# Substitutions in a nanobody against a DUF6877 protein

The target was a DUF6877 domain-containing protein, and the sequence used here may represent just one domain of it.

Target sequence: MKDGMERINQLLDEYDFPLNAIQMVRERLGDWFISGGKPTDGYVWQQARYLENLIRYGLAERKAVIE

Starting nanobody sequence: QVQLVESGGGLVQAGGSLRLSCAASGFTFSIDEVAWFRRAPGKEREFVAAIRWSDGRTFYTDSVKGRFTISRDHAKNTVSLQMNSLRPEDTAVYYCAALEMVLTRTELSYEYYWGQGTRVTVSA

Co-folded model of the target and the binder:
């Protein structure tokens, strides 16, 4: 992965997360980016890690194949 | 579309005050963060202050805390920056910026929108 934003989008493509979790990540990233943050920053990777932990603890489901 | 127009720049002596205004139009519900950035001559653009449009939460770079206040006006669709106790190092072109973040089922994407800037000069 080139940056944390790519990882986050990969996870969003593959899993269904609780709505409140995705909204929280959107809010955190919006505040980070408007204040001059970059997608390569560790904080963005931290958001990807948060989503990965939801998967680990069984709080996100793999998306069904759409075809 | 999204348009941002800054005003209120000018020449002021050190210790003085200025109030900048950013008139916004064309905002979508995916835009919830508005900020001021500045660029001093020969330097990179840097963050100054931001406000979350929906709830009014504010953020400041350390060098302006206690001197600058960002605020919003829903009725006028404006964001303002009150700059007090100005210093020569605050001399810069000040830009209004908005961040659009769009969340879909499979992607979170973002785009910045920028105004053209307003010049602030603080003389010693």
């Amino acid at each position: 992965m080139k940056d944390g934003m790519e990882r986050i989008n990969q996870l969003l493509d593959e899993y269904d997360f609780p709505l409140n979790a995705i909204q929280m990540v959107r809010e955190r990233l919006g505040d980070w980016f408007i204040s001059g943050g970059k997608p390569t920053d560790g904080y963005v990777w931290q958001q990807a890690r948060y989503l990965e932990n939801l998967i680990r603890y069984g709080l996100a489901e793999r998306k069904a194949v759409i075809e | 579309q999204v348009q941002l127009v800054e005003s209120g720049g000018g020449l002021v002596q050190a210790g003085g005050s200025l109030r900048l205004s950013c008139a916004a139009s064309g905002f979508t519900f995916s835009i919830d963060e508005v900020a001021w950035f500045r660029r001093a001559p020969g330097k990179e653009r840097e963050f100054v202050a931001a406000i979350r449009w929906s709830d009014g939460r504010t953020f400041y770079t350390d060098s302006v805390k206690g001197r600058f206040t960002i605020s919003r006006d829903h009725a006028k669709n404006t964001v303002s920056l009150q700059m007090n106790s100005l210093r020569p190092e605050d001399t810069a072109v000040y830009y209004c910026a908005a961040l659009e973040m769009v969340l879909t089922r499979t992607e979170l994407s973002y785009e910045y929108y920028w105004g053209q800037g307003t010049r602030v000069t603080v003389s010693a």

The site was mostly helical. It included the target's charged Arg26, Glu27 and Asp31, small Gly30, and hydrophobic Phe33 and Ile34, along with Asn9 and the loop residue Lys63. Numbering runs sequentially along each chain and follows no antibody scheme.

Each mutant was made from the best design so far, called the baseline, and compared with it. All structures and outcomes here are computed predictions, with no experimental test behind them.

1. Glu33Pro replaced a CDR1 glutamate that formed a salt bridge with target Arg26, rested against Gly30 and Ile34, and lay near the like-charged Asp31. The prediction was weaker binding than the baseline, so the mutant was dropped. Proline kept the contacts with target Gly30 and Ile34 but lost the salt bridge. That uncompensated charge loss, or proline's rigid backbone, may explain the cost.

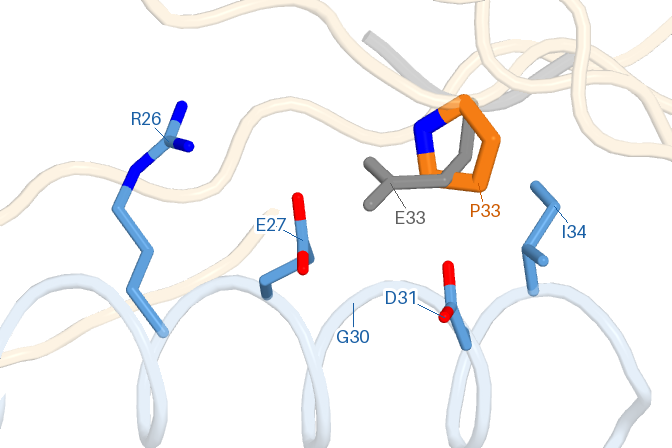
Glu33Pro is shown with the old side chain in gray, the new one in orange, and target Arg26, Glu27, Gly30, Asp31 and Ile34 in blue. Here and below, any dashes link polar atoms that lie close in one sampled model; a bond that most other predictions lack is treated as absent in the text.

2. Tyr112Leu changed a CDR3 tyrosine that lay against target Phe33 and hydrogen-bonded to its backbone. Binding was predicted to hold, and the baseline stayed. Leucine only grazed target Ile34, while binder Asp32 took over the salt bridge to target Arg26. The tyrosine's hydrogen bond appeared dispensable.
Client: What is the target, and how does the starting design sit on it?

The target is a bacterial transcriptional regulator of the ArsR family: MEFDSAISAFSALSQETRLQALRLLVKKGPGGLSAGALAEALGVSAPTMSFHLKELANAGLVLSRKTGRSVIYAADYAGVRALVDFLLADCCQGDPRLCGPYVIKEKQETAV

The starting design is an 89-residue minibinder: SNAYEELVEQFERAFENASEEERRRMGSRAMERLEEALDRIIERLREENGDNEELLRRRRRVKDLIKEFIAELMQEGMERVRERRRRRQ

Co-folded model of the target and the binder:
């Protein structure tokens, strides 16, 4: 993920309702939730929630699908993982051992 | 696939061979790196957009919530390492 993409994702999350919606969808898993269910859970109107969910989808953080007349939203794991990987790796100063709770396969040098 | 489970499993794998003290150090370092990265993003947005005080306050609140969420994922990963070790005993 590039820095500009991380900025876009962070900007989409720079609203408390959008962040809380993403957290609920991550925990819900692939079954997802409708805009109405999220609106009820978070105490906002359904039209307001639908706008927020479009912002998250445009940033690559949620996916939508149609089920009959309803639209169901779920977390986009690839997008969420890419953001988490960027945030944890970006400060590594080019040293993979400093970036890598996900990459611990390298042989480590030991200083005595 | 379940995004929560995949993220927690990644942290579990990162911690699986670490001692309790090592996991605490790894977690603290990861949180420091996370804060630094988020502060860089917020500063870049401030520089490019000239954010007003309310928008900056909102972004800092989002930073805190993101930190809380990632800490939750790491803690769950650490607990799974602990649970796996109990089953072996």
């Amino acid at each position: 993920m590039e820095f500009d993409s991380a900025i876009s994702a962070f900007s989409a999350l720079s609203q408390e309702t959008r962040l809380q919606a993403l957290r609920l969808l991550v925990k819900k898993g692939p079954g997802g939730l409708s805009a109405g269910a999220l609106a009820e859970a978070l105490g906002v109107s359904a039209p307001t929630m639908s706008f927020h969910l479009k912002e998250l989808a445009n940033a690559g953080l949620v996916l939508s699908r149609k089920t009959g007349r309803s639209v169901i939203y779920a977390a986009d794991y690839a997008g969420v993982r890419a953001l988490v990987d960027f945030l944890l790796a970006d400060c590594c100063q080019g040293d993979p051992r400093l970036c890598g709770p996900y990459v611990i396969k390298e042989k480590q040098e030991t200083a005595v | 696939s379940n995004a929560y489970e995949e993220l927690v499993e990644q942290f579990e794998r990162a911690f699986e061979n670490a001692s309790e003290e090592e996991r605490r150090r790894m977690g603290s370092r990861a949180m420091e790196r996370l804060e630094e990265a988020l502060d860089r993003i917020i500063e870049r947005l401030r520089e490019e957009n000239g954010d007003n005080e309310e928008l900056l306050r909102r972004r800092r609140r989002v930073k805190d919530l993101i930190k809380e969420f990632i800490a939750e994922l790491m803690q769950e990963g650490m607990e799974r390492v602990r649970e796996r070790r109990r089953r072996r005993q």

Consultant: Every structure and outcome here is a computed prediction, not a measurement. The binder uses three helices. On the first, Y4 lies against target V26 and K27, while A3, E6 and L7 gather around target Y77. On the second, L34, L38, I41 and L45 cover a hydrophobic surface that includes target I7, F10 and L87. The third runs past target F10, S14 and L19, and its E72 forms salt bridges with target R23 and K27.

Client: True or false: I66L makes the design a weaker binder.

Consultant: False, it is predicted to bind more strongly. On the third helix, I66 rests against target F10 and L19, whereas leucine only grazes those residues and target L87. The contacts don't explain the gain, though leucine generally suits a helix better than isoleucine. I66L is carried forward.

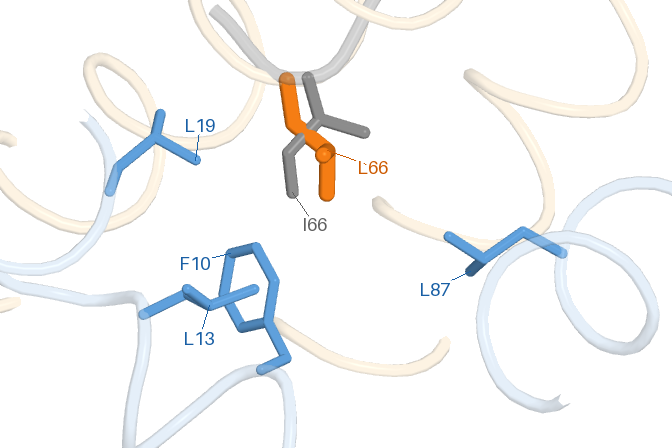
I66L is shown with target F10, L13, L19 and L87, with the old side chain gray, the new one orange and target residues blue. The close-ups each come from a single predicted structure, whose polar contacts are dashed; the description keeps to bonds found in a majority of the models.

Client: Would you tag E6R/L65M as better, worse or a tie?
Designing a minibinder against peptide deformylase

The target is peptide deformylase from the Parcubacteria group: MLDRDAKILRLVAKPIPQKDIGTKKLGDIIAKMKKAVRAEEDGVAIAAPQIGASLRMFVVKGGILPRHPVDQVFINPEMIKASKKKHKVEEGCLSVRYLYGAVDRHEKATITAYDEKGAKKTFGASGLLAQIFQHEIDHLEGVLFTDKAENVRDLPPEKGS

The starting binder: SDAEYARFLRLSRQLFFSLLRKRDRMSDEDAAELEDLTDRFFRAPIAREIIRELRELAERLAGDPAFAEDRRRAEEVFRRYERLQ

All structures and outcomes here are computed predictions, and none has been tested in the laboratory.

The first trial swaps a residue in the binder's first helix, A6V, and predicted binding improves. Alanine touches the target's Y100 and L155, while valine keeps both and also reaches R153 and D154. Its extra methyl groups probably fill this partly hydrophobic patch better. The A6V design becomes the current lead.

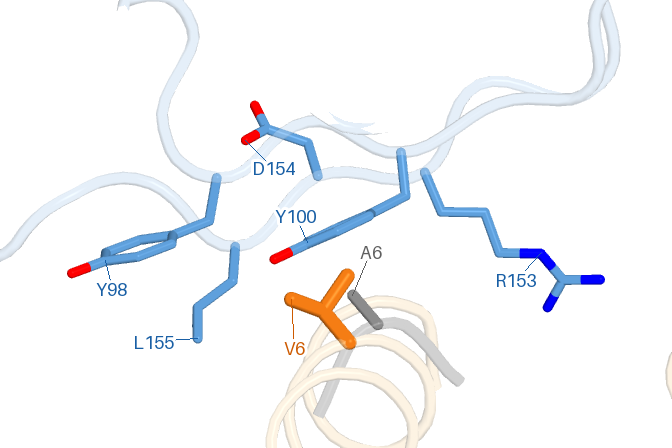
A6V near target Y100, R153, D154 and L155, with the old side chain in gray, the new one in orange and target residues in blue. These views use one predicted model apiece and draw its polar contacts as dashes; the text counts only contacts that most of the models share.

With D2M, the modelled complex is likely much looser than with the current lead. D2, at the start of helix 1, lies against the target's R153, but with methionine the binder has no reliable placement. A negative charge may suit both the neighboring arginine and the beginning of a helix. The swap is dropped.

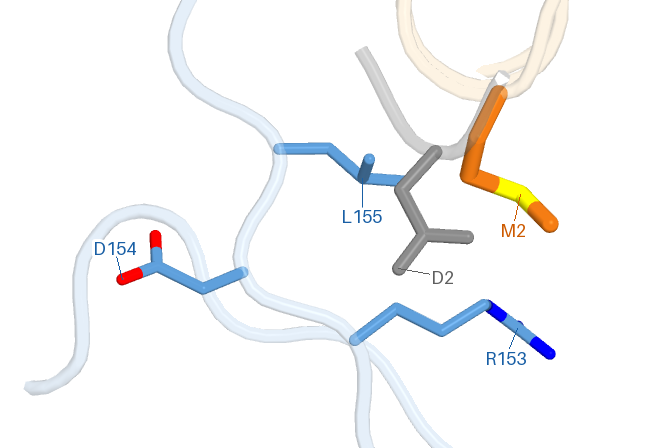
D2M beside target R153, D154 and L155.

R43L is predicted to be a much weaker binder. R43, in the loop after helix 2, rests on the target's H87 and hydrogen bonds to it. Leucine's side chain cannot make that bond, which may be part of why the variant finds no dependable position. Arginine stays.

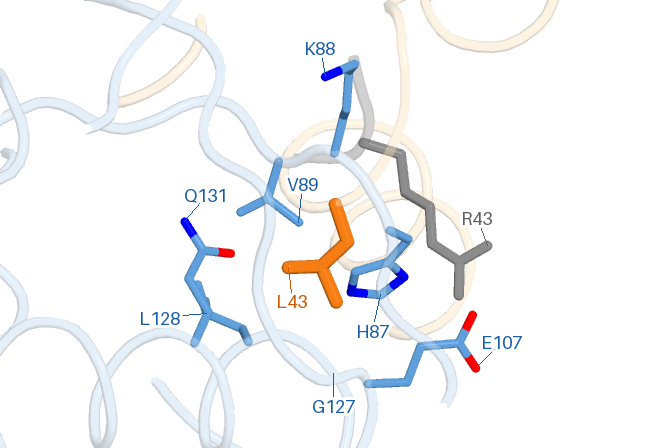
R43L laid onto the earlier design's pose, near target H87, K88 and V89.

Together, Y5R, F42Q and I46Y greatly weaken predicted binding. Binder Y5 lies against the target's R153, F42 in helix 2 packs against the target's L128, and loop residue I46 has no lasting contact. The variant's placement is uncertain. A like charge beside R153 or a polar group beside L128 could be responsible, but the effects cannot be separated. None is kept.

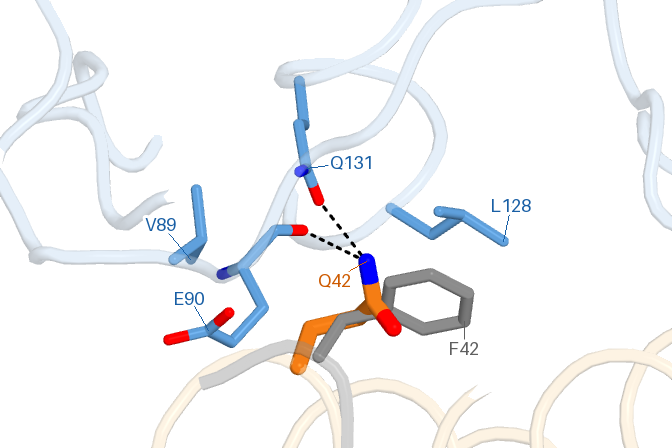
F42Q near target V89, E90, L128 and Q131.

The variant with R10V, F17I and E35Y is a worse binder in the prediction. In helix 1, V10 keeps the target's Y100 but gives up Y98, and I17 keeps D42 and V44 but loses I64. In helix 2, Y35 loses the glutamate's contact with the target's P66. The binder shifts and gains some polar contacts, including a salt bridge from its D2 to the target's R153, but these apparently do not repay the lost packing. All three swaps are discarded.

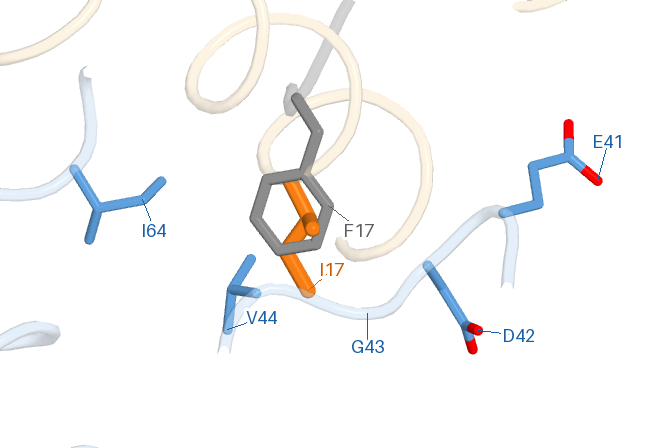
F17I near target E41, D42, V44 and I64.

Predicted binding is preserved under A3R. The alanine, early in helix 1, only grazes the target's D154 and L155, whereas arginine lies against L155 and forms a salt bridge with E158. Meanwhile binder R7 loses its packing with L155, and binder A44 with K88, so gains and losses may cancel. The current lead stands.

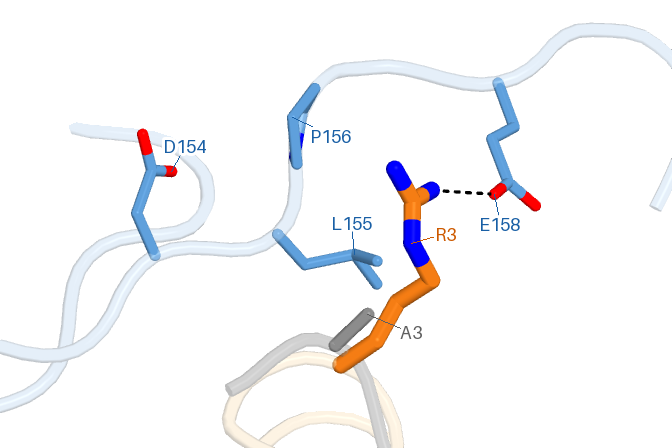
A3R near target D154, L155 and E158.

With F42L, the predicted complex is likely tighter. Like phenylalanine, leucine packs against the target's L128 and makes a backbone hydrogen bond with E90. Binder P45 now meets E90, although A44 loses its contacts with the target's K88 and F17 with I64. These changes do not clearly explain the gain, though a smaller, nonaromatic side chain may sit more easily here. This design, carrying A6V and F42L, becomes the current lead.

◆ Task to complete ◆
Go through the entries and return each line where the word "peptide" occurs.

◆ Solution for this task ◆
Designing a minibinder against peptide deformylase
The target is peptide deformylase from the Parcubacteria group: MLDRDAKILRLVAKPIPQKDIGTKKLGDIIAKMKKAVRAEEDGVAIAAPQIGASLRMFVVKGGILPRHPVDQVFINPEMIKASKKKHKVEEGCLSVRYLYGAVDRHEKATITAYDEKGAKKTFGASGLLAQIFQHEIDHLEGVLFTDKAENVRDLPPEKGS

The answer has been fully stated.